Be it enacted by the Legislature of West Virginia:
That the Code of West Virginia, 1931, as amended, be amended by adding thereto a new section, designated §55-7-23a, to read as follows:
ARTICLE 7. ACTIONS FOR INJURIES.
§55-7-23a. Prescription drugs; claims based on inadequate warnings.
(a) A manufacturer of a prescription drug is not liable in a products liability action for failing to provide a warning or other instruction directly to a consumer if an adequate warning or instruction has been provided to the physician or other legally authorized person who prescribes that prescription drug for the claimant and if the manufacturer has not done direct to consumer advertising regarding the prescription drug: Provided, That the provisions of this section do not apply if the United States Food and Drug Administration requires that direct consumer warnings or instructions accompany the product.
(b) If the warning or instruction given in connection with a prescription drug has been approved by the United States Food and Drug Administration under the Federal Food, Drug and Cosmetic Act, 21 U.S.C. §301, et seq. or the Public Health Service Act, 42 U.S.C. §201, et seq., the warning or instruction is presumed to be adequate.
(c) For the purposes of this section, the term “drug” has the meaning defined in the Federal Food, Drug and Cosmetic Act.

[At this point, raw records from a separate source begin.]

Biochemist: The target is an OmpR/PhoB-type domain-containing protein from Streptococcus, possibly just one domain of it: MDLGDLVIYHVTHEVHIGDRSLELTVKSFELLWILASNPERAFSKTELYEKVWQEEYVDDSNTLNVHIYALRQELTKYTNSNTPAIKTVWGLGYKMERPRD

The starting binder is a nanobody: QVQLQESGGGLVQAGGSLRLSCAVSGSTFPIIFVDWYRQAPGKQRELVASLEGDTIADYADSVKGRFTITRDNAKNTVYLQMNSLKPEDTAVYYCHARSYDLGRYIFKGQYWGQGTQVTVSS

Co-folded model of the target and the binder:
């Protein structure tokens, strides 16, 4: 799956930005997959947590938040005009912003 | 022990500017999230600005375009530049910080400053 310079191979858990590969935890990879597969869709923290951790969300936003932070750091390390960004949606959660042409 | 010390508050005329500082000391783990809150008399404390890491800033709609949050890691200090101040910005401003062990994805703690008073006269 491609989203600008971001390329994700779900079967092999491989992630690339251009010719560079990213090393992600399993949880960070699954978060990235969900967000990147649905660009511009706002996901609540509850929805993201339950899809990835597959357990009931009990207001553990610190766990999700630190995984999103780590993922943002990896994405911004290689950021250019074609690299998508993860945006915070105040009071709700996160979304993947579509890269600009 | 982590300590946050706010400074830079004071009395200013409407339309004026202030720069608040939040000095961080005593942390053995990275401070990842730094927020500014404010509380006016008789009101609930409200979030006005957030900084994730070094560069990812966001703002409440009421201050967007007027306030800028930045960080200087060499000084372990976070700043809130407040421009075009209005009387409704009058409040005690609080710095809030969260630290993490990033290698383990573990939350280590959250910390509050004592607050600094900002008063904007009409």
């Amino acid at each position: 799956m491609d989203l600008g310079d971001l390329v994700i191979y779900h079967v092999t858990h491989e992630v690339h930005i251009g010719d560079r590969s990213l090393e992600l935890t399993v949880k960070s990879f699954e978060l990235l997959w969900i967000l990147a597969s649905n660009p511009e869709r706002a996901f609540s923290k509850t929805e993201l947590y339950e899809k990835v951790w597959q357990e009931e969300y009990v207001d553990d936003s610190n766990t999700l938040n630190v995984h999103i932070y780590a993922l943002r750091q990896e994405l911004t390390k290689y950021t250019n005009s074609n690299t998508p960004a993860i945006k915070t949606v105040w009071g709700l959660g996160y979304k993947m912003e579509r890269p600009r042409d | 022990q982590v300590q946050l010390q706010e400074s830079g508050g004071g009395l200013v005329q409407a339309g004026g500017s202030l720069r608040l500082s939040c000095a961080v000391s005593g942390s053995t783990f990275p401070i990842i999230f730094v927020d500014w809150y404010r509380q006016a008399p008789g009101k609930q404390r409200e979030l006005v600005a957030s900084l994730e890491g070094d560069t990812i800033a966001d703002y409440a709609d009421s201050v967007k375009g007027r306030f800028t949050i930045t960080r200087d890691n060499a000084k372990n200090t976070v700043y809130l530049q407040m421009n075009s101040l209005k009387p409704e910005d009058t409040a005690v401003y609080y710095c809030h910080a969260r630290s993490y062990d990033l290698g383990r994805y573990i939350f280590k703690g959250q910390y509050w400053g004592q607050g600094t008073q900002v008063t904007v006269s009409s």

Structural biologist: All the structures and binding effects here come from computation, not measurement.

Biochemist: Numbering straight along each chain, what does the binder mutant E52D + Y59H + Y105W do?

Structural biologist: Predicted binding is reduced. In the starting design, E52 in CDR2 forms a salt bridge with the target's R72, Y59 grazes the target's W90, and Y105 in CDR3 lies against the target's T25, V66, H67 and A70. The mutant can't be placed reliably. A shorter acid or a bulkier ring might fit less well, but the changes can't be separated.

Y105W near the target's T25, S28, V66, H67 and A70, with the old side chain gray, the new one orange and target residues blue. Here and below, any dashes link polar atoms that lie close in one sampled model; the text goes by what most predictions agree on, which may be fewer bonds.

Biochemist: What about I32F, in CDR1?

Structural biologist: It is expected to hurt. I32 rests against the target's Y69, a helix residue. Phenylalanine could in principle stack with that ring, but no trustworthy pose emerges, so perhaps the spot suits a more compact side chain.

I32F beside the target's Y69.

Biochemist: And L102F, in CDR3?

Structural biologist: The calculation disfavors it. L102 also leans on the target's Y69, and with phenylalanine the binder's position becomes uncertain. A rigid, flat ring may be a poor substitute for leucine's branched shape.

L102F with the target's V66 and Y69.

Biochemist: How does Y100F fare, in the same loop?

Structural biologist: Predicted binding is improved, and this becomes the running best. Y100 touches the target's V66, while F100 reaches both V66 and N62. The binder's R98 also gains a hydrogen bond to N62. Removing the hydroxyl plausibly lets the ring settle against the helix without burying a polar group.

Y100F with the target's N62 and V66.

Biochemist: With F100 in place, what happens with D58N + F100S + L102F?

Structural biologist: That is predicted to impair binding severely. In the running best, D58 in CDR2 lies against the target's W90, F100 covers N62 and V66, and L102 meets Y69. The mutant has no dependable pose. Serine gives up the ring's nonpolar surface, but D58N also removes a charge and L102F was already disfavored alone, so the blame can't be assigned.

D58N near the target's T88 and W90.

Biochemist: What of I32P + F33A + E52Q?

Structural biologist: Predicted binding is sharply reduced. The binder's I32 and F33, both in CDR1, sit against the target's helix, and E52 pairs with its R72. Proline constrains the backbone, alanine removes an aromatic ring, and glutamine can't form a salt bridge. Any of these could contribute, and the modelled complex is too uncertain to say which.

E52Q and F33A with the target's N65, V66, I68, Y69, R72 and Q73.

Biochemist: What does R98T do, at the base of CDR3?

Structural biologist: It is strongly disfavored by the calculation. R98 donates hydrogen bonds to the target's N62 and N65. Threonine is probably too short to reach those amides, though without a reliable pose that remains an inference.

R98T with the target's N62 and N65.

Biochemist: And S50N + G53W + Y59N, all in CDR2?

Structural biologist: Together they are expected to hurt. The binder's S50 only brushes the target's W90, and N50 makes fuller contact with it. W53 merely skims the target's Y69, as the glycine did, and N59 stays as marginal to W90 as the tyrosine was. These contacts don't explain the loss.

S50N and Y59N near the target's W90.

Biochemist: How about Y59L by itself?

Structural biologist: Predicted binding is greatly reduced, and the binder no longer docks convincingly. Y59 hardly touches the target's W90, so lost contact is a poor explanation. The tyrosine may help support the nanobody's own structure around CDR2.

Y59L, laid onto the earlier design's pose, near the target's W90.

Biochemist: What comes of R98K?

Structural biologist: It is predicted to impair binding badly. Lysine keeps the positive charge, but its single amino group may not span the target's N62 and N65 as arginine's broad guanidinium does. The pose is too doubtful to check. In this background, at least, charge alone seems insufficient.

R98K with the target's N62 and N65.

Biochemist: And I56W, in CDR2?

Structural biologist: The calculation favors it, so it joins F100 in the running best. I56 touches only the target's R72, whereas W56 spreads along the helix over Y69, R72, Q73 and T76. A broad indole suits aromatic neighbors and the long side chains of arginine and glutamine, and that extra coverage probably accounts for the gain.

NOTE: The purpose of this bill is to codify the learned intermediary doctrine, which recognizes:
(1) That prescribing physicians are in a superior position to impart drug warning to patients and provide independent medical decisions as to whether use of the drug is appropriate for treatment of a particular patient;
(2) That drug manufacturers lack effective means to communicate directly with each patient; and
(3) That imposing a duty to warn upon drug manufacturers would unduly interfere with the physician-patient relationship.
This section is new; therefore, strike-throughs and underscoring have been omitted.